Records from a data source:
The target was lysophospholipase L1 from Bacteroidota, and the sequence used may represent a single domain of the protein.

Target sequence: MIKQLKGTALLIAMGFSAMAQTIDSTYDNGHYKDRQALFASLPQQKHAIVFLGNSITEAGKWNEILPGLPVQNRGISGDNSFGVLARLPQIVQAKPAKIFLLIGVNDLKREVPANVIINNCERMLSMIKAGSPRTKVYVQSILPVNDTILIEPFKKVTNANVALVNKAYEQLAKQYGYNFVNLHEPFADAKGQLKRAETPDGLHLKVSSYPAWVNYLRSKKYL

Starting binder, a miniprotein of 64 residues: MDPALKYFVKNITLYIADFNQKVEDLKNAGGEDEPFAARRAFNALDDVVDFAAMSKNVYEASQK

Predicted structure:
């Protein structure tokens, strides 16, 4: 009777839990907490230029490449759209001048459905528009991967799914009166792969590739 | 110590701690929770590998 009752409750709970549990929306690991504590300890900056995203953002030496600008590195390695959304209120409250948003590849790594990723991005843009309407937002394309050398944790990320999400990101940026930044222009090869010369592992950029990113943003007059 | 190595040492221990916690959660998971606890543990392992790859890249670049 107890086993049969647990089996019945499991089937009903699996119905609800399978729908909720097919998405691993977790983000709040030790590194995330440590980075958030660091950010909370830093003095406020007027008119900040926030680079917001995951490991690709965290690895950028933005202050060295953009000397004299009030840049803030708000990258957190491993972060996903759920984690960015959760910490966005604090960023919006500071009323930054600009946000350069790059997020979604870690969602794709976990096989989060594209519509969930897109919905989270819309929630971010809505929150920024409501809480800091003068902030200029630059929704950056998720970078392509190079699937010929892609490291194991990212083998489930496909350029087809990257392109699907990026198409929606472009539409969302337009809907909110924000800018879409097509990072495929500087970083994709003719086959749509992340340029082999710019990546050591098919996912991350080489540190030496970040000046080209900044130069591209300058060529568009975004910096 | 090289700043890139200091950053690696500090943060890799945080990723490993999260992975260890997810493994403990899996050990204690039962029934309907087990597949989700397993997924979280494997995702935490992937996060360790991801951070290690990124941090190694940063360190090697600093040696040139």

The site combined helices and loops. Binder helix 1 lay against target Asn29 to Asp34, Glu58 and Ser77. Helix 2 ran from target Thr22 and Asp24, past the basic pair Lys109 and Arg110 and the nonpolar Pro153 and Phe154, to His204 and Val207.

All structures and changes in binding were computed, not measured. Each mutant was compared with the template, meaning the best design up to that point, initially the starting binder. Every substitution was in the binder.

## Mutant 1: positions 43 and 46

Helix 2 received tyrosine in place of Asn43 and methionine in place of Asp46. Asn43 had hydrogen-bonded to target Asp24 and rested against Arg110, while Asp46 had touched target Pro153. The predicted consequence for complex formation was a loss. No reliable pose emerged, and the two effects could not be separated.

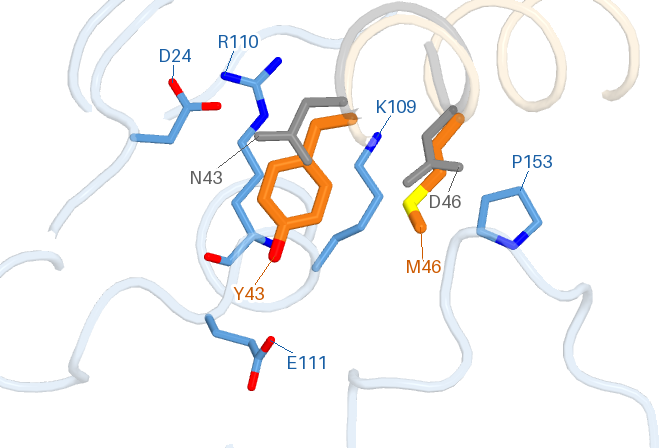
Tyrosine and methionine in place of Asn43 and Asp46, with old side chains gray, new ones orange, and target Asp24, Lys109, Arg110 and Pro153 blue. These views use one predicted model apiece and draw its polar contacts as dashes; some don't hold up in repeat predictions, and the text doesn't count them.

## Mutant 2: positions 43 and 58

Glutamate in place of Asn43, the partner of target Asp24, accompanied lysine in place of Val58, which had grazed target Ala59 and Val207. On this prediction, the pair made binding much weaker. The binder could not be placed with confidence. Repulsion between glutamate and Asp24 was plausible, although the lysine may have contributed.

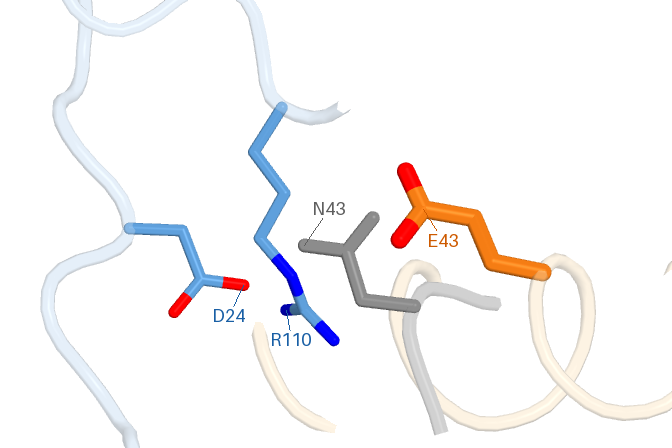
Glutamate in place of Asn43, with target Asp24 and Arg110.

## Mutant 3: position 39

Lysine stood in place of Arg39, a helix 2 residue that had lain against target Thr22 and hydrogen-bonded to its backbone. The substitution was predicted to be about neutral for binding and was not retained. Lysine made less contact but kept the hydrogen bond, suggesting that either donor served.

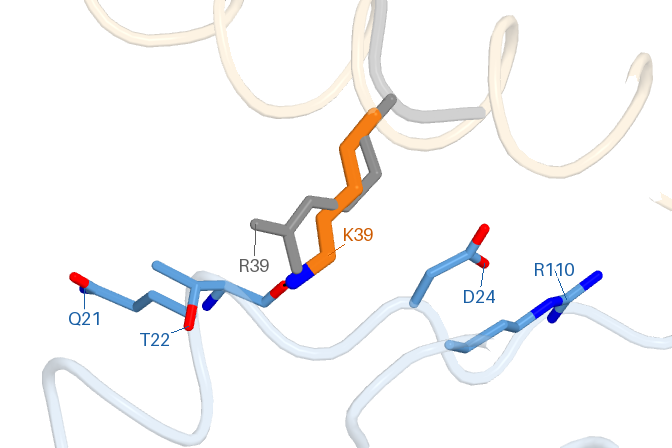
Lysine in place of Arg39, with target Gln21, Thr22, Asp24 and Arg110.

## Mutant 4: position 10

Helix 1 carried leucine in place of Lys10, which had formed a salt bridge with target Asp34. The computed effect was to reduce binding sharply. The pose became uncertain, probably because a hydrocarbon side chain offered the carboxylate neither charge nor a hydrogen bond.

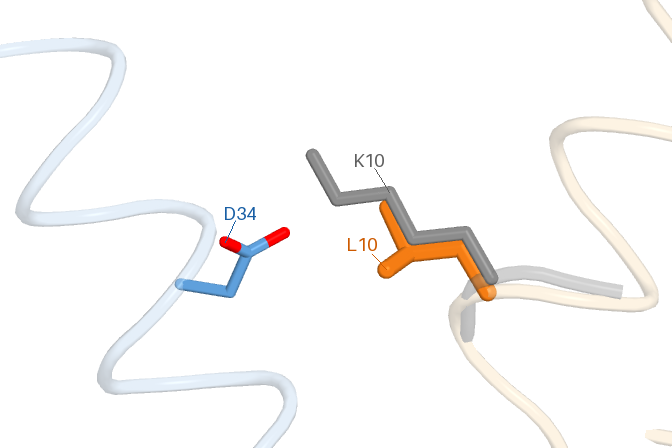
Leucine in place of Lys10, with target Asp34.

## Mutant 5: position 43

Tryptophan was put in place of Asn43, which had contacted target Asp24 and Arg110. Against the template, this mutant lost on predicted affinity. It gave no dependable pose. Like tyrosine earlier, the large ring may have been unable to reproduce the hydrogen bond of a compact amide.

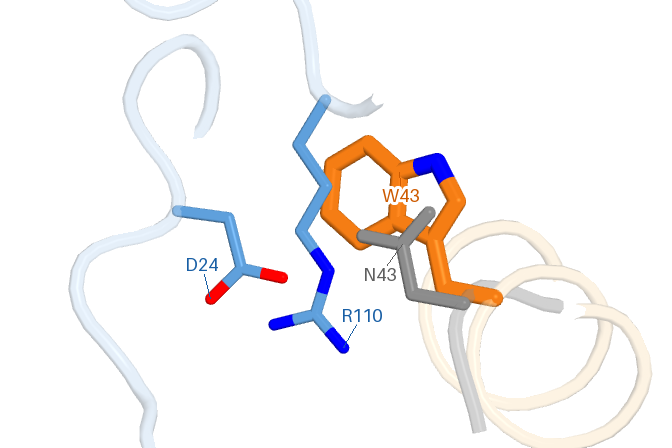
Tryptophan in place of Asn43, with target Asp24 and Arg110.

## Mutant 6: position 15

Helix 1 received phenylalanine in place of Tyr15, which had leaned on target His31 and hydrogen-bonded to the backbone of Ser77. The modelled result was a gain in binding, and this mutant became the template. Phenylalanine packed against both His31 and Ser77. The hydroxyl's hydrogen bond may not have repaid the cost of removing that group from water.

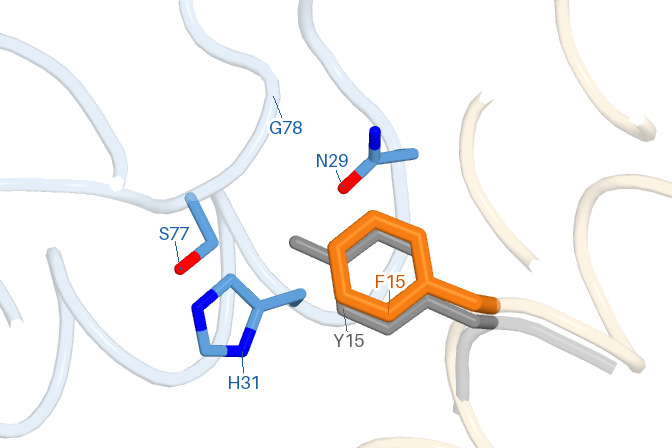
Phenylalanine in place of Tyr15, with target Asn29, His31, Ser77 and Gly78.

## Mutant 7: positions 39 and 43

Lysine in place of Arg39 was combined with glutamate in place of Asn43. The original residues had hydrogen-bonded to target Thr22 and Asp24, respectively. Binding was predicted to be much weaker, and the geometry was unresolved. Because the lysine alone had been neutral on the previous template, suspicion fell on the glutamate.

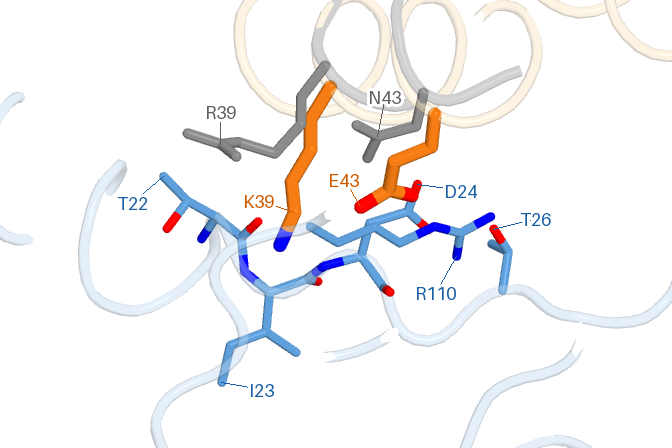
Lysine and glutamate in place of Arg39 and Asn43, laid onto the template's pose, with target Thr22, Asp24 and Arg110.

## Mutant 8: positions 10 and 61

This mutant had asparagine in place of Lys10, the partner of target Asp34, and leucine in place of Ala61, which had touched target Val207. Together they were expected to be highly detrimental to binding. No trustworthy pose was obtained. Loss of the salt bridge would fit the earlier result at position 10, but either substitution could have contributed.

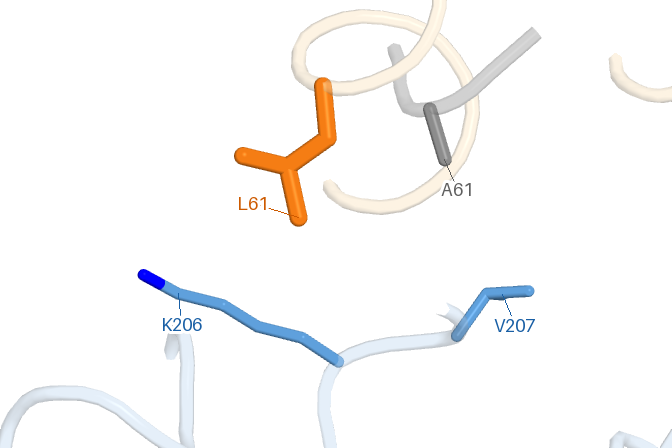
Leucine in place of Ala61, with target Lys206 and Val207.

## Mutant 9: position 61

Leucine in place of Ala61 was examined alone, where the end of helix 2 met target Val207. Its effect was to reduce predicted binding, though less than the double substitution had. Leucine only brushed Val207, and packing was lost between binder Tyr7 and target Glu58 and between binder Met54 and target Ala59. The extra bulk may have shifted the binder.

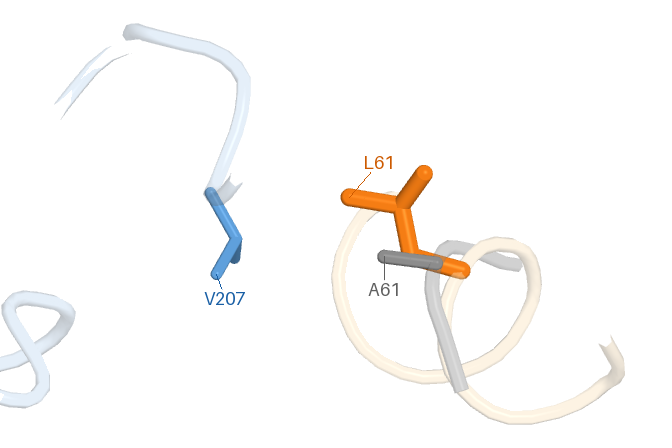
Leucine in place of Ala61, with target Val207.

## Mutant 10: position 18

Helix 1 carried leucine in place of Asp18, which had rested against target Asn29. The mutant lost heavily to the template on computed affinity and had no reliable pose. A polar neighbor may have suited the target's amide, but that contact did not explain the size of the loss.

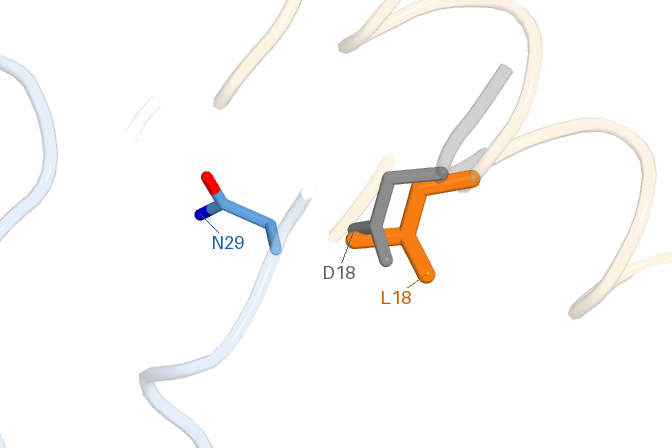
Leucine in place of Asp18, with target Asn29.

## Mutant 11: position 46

...

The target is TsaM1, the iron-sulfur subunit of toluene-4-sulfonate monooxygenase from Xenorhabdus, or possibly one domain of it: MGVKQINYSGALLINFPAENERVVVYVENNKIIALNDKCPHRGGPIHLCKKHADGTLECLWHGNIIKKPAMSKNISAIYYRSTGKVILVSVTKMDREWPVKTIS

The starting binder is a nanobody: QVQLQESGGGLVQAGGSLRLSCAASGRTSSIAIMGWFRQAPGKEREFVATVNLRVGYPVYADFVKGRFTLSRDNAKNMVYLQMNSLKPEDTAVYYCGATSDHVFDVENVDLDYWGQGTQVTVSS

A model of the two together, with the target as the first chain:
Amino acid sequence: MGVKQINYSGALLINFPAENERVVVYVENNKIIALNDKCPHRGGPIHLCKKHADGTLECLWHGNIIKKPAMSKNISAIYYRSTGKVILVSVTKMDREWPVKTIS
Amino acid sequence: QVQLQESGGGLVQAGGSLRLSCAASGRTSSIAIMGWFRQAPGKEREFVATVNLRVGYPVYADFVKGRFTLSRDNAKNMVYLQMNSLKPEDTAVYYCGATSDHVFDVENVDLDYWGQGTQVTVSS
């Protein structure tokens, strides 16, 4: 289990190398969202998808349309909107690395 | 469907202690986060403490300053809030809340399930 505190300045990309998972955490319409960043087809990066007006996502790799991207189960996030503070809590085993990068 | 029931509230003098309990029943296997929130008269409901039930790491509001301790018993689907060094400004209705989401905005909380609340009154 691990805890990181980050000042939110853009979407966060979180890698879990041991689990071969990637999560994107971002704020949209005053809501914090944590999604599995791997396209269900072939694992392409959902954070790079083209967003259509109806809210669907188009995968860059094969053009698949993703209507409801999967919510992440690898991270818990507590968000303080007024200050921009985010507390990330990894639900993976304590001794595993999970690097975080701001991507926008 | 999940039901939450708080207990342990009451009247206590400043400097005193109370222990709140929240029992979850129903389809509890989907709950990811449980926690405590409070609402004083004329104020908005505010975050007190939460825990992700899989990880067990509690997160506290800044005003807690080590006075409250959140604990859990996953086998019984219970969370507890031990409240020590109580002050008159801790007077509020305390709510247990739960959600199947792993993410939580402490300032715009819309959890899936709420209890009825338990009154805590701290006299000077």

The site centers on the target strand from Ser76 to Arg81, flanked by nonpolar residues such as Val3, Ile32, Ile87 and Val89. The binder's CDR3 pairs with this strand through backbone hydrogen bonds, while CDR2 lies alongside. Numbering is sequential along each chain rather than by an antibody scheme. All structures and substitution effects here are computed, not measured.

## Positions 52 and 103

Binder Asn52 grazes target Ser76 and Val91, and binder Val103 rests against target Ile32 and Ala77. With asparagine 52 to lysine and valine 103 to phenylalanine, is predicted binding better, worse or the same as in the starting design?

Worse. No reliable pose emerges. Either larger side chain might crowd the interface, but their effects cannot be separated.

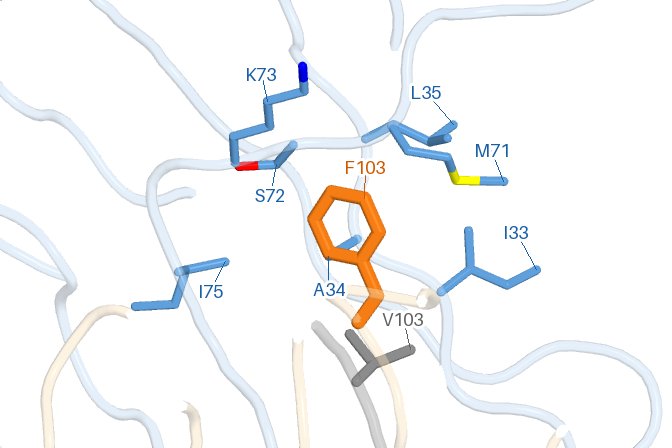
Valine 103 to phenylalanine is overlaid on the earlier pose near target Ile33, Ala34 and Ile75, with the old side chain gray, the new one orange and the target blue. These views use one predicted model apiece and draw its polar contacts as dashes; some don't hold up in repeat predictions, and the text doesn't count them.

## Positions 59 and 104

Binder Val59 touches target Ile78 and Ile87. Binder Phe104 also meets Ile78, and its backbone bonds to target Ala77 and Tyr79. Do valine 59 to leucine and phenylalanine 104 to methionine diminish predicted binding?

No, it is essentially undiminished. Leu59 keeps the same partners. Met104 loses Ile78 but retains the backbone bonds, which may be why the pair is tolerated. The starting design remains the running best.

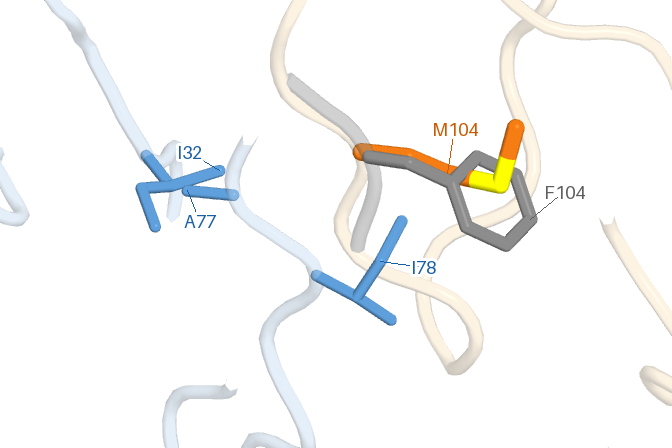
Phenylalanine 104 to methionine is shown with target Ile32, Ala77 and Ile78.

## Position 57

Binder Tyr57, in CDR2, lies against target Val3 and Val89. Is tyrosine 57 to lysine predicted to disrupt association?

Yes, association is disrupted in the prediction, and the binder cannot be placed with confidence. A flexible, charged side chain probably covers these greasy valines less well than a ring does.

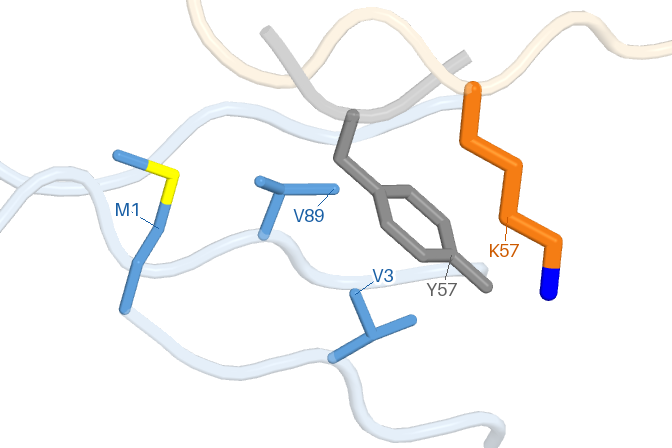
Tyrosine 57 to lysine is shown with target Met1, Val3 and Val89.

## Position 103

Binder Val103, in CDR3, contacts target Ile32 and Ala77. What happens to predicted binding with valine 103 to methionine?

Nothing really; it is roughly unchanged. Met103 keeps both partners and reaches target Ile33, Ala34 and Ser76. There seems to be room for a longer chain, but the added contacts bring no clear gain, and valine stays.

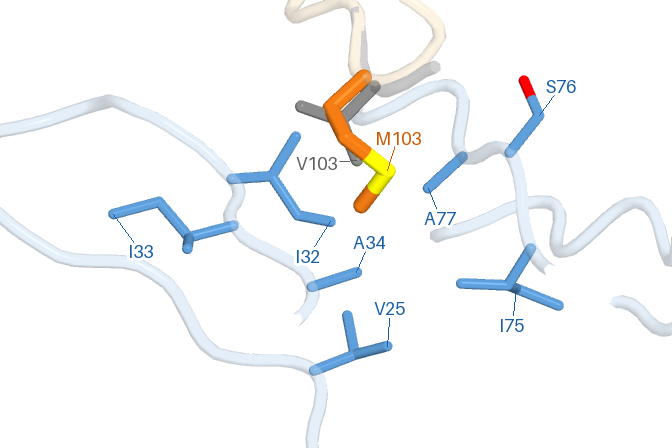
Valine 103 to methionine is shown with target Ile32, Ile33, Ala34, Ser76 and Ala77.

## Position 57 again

YOUR OBJECTIVE: What are the lines, exactly as written above, from the line with "## Position 103" to the line with "Nothing really; it", both included? Output only those.

TASK OUTPUT:
## Position 103

Binder Val103, in CDR3, contacts target Ile32 and Ala77. What happens to predicted binding with valine 103 to methionine?

Nothing really; it is roughly unchanged. Met103 keeps both partners and reaches target Ile33, Ala34 and Ser76. There seems to be room for a longer chain, but the added contacts bring no clear gain, and valine stays.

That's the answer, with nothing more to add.